Are you getting the best bang for your TI dollars?

Often, landlords will provide “Turnkey” improvements. This means they have a good idea as to the costs of your improvements and assuming you don’t make changes, they can do all the work within their budget.

However, if the landlord provides you with a budget, make sure you are getting the best price.

A client had a balance left on their TI allowance, a portion of the original allowance they were able to use as rent abatement but stipulated there was a set amount that had to go towards actual improvements. Initially we went to the landlord’s contractor for a simple recarpeting which included moving the furniture in and out. The price was way over the remaining allowance. Soooo, we went to a vendor who had done a similar job for another client (different LL). Their price was about one half. Excluded a lot of “on top of” fees and other mark-ups and included more services.

Work was done professionally and on time. Client is happy and LL will likely use the vendor in the future. Win-Win.

November 7, 2019

But what about my security deposit? In commercial real estate the security deposit may be an amount equal to the last month’s rent, but typically cannot be used for the last month’s rent payment.

While residential deposits must be returned in 20 days (CA) it’s an open question it that applies to commercial. Check your lease. We typically do a “Walk-through” with the property manager about a month before move-out. We ask what items or improvement need to be removed or possibly left behind. Following move out we may do a second one to access any damage “beyond normal wear and tear.”

The LL then needs to notify you if there is any damage that needs to be repaired. If so, they should give you the option to repair the damage or allow them do the work and take the funds out of your deposit. There are legal questions if the LL doesn’t give you that option whereas they may forfeit their rights (lawyers-jump right in).

In most cases the commercial deposits are returned within 30 days. We recently relocated our offices and had a check for the full amount in 2 weeks. 😊 If it goes beyond 30 days and the lease does not address any specific time frame, call and demand prompt payment.

#landlordtenantmatters #SecurityDeposits #NormalWearAndTear

November 11, 2019

Check your lease. Holiday schedules. There are six days that are considered National Holidays. They include: New Year’s, Memorial Day, 4th of July, Labor Day, Thanksgiving and Christmas.
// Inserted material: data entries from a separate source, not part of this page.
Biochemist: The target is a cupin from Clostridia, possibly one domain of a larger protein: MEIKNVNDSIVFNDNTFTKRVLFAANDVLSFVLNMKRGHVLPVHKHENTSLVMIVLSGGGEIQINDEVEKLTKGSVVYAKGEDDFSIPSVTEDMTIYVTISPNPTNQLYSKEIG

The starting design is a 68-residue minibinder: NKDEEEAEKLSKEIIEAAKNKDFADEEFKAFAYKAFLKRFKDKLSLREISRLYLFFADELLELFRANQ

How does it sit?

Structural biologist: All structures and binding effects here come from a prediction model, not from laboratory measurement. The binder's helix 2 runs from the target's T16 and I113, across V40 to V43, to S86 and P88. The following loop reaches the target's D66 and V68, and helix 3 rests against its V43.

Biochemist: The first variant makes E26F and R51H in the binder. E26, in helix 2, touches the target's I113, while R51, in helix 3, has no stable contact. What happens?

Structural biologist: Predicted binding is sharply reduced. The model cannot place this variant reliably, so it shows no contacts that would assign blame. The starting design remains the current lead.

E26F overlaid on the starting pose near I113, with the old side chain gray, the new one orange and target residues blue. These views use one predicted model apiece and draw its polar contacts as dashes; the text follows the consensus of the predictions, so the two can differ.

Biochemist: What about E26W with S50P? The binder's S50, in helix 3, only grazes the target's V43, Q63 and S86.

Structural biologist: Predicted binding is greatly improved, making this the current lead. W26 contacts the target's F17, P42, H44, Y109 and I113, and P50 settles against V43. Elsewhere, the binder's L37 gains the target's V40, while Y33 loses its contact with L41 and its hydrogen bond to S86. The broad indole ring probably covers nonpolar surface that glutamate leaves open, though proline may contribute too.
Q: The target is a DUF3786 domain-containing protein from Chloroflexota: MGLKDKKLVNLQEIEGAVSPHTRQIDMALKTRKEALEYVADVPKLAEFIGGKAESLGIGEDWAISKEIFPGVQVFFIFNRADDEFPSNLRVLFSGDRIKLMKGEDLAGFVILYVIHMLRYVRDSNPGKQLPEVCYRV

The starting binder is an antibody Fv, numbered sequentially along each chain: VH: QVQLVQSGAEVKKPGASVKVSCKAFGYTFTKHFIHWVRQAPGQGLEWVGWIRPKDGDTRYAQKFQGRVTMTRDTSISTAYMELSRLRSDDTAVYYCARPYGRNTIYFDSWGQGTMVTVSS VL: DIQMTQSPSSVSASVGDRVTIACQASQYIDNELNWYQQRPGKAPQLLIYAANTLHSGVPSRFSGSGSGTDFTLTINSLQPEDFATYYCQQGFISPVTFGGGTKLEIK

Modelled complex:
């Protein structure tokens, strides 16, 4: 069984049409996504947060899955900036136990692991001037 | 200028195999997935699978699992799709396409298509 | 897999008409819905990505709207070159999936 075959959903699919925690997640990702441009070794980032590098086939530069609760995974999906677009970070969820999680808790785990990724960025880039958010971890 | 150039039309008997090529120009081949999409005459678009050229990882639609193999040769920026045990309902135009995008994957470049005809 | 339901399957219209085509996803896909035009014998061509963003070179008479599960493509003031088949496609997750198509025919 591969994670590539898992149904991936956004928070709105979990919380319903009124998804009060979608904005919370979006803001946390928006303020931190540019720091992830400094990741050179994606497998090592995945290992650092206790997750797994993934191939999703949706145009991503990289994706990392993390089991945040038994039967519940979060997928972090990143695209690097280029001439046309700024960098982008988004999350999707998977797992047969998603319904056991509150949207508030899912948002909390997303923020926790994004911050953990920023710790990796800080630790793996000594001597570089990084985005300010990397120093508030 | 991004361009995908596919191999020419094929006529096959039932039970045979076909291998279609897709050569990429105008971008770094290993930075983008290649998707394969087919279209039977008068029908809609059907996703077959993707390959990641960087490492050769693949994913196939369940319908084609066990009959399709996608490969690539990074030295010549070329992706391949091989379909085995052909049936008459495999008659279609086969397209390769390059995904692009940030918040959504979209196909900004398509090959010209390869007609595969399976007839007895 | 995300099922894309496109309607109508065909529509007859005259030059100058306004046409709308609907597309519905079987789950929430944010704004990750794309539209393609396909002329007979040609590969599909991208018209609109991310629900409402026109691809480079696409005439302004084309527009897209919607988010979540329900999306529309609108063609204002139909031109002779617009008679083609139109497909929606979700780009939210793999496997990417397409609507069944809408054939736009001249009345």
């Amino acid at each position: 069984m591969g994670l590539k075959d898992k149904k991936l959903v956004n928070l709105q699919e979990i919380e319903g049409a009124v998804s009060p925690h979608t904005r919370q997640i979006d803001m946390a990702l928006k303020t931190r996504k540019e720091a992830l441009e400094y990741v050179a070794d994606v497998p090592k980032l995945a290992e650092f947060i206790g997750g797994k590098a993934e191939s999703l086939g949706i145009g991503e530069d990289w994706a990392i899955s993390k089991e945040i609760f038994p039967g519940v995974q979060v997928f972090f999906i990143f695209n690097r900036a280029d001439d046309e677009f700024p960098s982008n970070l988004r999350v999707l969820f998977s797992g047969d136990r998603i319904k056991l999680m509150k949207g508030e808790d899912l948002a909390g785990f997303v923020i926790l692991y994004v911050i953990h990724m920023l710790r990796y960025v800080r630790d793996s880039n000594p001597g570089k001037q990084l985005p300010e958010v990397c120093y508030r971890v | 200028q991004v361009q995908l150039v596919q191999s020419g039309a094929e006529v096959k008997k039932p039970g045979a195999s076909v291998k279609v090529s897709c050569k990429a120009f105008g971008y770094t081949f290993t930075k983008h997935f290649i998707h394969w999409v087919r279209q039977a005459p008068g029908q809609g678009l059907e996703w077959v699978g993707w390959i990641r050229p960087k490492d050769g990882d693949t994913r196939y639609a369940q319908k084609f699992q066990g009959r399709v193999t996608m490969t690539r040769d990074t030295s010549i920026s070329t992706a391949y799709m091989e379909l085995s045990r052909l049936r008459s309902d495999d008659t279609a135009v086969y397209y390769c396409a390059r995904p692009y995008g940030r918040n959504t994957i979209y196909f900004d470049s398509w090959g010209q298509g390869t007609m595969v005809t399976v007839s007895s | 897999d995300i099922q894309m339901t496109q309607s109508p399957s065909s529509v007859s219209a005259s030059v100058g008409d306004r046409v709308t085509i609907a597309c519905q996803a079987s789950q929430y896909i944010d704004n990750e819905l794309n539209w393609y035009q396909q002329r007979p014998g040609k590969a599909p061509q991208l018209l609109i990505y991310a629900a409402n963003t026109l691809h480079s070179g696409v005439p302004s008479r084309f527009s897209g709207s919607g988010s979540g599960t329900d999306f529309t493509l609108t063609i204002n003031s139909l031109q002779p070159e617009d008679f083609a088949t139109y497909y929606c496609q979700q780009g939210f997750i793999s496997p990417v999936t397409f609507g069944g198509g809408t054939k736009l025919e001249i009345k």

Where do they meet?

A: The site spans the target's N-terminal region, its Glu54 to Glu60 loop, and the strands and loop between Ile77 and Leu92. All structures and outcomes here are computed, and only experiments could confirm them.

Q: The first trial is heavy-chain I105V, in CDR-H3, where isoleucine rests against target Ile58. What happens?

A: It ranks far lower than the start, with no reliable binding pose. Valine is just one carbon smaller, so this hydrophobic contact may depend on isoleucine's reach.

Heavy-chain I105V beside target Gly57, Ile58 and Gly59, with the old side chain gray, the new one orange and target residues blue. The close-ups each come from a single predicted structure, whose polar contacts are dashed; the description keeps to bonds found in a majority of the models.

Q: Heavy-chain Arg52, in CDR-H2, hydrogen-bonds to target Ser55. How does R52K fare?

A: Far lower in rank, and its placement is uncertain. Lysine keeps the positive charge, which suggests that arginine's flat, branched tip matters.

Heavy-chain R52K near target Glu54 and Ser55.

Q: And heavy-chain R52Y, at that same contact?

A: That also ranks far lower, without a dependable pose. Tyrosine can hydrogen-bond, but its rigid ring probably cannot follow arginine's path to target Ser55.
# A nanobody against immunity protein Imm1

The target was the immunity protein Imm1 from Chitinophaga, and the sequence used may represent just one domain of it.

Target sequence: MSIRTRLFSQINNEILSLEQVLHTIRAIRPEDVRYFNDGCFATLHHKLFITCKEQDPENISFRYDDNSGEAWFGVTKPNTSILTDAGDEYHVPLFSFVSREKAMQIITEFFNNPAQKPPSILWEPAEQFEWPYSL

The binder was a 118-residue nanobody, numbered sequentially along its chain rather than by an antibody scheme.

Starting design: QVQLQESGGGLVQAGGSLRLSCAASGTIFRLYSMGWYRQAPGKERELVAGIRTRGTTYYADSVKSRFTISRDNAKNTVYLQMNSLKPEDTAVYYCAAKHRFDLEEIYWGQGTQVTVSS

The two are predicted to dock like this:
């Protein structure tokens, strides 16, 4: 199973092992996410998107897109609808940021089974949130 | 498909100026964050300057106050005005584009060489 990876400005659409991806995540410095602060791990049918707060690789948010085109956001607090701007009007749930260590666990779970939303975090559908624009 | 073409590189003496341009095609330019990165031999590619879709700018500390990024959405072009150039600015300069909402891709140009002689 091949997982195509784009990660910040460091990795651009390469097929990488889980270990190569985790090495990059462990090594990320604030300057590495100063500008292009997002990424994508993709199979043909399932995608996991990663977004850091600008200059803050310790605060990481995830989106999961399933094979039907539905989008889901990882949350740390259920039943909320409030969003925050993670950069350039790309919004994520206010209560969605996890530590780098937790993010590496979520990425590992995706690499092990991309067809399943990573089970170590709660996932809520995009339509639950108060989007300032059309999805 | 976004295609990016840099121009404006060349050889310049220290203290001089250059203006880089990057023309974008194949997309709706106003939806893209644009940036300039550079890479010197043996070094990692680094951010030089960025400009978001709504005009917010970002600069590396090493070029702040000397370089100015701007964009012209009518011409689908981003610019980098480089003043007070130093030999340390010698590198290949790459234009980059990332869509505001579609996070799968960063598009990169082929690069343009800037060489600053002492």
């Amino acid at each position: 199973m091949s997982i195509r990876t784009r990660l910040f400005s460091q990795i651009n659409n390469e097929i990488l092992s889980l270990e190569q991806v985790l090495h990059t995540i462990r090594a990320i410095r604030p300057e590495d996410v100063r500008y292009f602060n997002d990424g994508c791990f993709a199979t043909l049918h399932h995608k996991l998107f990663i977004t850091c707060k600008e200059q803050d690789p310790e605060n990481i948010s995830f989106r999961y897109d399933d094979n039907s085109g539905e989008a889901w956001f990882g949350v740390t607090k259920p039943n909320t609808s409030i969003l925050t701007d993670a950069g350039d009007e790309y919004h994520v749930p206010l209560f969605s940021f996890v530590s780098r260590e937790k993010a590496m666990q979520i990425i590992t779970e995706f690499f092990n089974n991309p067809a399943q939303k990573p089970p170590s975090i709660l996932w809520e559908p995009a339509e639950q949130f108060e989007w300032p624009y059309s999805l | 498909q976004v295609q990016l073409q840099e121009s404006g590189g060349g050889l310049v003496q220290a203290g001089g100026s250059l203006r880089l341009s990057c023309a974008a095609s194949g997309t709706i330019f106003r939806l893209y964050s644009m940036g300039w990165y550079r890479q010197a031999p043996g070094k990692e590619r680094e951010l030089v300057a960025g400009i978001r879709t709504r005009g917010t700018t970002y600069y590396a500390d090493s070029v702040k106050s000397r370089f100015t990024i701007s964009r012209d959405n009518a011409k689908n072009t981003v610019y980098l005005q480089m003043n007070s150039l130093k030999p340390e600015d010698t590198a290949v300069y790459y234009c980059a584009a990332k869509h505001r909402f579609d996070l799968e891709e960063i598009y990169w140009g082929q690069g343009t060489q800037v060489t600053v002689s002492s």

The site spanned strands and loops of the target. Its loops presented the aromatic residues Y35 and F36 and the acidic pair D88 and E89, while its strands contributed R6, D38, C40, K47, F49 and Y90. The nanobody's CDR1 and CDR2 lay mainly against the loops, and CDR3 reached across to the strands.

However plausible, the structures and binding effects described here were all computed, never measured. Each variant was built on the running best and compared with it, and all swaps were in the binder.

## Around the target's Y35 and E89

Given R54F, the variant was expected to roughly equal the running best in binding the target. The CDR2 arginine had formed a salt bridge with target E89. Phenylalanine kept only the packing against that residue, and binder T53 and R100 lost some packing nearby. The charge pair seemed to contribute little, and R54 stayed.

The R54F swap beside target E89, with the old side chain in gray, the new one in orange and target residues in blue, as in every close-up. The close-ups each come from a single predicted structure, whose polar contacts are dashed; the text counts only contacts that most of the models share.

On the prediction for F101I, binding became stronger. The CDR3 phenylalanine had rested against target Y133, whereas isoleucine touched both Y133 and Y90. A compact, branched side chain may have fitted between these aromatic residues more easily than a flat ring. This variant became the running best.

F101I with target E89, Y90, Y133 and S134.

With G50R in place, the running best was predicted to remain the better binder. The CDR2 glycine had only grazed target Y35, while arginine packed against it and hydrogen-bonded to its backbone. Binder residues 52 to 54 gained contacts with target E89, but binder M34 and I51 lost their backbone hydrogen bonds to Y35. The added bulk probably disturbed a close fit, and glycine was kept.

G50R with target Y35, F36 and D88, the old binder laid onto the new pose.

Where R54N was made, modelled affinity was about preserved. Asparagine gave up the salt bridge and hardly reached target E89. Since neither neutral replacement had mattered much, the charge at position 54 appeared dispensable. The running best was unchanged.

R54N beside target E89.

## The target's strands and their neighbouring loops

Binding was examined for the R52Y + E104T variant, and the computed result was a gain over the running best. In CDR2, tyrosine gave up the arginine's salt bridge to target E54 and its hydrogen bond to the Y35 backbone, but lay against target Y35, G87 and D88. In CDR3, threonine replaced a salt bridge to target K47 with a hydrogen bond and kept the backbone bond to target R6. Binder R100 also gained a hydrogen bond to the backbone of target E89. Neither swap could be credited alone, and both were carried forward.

Most buildings are closed on these days thus no regular services are provided including HVAC. However, there are a few other days that you need to be aware of such as Veteran’s, MLK and even Columbus Day. Before you sign your lease, know the “Hours of Operation.” Some leases note the building will be closed on “All recognized National Holidays.” Some note specific days while some may say holidays “as recognized in the local market.” Best practice is to clearly define hashtag#landlordtenantmatters those days. We had a client in a property that was sold. The first Vets Day under the new landlord the tenant got a bill for over $700 for after hour HVAC. We pointed to the lease signed under the previous owner which was very specific to name the six holidays. The charges were reversed. Some landlords, as a compromise, will ask the tenants if they will be open on the other holidays noted. If so, they will provide free HVAC. Otherwise the rest of the building may be closed. Check your lease!

November 14, 2019

Insurance anyone? Be sure to update your insurance policies. Typically renews on the yearly anniversary of your lease. And don't forget to notify your landlord and send them an updated "Accord" form showing you are properly insured per the lease. Detail that often falls through the cracks and could cost you.